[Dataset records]
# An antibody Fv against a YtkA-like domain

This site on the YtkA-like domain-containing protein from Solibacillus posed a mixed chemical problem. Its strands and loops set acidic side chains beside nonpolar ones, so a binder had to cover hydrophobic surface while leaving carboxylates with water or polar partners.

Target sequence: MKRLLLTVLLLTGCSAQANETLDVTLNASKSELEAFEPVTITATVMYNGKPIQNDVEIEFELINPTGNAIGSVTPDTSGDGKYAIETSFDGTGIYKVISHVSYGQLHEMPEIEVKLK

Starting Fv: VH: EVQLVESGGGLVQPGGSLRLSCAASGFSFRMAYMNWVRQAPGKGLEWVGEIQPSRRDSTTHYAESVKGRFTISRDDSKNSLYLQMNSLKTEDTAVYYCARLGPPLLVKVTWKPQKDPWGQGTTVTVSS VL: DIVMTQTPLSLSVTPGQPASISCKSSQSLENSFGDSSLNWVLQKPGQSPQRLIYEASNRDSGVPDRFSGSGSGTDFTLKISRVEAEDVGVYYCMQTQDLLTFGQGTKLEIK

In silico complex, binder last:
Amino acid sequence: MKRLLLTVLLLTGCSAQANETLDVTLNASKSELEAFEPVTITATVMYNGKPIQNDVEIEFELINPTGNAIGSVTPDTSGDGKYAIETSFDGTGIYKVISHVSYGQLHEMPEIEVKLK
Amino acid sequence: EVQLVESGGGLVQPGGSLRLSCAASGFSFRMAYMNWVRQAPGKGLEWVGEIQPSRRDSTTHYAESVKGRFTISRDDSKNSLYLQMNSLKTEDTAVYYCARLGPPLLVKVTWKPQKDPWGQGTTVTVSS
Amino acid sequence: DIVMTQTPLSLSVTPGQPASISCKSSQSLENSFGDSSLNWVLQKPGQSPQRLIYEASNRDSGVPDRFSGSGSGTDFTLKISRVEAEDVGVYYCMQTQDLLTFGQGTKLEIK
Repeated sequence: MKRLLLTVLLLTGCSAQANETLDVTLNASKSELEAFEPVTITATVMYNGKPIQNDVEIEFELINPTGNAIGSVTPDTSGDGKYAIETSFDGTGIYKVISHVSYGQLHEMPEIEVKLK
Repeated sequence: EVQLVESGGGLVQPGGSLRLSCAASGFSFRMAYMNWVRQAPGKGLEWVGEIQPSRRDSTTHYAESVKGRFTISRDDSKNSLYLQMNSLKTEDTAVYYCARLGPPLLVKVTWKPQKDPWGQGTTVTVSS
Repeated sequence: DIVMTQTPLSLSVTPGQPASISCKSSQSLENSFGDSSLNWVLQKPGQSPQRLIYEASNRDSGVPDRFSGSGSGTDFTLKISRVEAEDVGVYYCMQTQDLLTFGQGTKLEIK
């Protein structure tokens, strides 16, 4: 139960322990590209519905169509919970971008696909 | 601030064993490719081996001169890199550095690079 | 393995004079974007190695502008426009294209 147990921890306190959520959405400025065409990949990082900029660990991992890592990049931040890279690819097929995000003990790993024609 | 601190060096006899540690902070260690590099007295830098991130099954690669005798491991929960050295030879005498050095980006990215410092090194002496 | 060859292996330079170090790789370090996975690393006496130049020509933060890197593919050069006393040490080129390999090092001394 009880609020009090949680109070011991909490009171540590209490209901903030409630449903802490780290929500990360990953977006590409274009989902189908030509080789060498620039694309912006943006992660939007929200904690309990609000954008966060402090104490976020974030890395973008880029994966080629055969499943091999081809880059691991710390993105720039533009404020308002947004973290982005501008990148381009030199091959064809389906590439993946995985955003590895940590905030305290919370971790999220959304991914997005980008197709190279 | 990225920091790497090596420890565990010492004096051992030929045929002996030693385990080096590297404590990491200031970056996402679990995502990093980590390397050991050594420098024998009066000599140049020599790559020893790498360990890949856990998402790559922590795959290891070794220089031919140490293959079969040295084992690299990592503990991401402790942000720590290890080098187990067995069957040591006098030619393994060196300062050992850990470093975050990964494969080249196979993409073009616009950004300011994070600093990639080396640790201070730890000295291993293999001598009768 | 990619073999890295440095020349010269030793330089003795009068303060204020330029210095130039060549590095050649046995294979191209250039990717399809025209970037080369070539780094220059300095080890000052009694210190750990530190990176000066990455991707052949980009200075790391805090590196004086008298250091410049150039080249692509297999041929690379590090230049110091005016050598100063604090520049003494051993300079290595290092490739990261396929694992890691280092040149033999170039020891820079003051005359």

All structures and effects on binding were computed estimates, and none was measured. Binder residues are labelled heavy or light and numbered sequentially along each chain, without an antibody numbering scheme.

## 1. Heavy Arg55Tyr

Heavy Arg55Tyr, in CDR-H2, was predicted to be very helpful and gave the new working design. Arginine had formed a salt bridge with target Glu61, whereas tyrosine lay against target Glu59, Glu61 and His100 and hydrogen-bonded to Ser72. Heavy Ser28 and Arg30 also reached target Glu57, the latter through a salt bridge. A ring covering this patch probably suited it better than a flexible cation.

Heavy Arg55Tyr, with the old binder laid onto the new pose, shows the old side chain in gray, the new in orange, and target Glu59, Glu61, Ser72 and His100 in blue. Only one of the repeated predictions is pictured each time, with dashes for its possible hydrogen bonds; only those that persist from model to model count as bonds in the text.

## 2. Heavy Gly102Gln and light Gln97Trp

### Work item
For the string "against", return every line of the data where it appears.

### Exercise result
# An antibody Fv against a YtkA-like domain
Heavy Arg55Tyr, in CDR-H2, was predicted to be very helpful and gave the new working design. Arginine had formed a salt bridge with target Glu61, whereas tyrosine lay against target Glu59, Glu61 and His100 and hydrogen-bonded to Ser72. Heavy Ser28 and Arg30 also reached target Glu57, the latter through a salt bridge. A ring covering this patch probably suited it better than a flexible cation.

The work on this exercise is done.